* _ABOUT THIS EXERCISE_: Note how many lines of the material that follows include the string "first", and state only that number.

Segment Start: ENTRIES SHOWN

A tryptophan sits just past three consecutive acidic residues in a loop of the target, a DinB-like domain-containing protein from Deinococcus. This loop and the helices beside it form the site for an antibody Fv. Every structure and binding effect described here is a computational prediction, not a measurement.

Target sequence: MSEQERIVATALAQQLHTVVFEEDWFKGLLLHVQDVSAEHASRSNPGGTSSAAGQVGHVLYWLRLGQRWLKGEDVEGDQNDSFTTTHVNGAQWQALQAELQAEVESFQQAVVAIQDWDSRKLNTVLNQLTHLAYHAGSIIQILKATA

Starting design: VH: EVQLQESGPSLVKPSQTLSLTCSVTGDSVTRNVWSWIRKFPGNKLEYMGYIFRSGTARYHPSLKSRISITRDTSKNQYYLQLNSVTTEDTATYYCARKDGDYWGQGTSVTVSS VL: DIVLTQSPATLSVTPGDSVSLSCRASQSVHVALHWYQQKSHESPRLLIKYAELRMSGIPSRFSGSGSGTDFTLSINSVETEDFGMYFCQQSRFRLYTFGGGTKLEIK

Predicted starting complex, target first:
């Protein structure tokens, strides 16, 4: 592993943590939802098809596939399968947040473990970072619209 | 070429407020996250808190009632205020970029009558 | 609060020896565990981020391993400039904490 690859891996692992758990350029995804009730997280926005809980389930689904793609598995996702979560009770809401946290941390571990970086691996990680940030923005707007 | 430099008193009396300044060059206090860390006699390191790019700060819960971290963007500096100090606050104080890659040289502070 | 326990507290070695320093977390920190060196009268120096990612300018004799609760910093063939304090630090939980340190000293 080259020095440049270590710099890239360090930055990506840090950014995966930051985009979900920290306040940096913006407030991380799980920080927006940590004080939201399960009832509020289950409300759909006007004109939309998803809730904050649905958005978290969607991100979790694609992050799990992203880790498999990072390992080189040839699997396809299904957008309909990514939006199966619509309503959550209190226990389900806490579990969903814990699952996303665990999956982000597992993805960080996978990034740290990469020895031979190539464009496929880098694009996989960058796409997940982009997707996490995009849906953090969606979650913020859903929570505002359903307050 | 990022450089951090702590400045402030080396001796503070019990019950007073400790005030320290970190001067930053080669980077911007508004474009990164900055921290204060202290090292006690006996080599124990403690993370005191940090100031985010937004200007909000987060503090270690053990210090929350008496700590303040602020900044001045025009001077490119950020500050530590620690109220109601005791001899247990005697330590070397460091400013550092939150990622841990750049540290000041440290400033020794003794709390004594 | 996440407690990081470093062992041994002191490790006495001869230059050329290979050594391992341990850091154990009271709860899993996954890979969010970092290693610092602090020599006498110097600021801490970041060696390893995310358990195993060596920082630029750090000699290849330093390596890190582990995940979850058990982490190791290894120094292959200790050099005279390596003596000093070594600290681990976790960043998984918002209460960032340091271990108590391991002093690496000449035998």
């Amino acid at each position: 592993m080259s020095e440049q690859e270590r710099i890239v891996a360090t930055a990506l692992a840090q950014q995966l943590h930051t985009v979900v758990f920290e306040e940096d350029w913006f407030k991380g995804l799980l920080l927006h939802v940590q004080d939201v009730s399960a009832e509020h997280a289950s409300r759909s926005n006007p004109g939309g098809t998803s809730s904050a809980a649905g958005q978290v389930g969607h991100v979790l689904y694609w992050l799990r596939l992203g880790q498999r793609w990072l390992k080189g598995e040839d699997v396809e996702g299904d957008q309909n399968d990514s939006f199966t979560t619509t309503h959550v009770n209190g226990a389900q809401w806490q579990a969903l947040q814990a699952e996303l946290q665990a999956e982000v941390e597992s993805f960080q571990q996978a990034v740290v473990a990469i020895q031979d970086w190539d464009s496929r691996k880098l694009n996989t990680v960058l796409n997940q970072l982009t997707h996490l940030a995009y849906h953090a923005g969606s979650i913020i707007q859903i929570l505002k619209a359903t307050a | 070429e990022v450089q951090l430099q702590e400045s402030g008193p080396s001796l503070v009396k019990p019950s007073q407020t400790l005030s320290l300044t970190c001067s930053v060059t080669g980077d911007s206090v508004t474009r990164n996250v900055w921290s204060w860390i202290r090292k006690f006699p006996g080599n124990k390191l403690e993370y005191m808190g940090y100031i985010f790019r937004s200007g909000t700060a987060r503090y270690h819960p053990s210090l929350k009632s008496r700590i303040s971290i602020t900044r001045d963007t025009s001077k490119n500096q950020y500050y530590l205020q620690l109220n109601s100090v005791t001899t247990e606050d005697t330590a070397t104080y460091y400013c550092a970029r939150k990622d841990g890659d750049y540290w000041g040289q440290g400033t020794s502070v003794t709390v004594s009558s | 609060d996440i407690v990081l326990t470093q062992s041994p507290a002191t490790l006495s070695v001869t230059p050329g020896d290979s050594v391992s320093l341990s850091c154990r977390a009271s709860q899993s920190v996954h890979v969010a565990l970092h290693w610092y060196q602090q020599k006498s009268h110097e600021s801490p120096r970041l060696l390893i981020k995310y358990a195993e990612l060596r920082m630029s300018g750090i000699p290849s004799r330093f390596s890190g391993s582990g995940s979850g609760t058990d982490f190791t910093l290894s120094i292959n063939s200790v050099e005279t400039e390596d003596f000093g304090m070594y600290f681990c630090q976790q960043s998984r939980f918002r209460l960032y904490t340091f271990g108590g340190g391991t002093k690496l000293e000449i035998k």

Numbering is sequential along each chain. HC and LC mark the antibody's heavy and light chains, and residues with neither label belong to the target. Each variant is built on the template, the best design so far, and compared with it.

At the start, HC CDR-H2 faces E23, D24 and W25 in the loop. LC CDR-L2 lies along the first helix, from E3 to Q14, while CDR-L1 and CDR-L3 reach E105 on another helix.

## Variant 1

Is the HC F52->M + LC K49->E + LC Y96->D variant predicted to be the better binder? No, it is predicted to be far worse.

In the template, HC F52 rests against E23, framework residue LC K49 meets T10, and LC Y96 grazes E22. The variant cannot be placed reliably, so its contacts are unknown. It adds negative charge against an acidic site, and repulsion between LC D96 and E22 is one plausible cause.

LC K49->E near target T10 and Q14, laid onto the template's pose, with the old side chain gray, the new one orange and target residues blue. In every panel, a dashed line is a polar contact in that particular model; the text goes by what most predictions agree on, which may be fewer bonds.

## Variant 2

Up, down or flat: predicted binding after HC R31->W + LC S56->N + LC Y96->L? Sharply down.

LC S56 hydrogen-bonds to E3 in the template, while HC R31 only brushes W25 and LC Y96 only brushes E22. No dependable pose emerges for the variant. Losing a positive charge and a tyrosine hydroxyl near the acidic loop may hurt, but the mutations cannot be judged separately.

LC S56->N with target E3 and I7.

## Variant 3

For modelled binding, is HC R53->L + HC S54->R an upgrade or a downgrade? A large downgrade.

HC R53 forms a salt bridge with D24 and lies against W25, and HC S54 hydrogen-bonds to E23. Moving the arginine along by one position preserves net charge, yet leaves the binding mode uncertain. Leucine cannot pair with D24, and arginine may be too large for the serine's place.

Segment End: ENTRIES SHOWN

* _THE COMPLETED TASK_: 2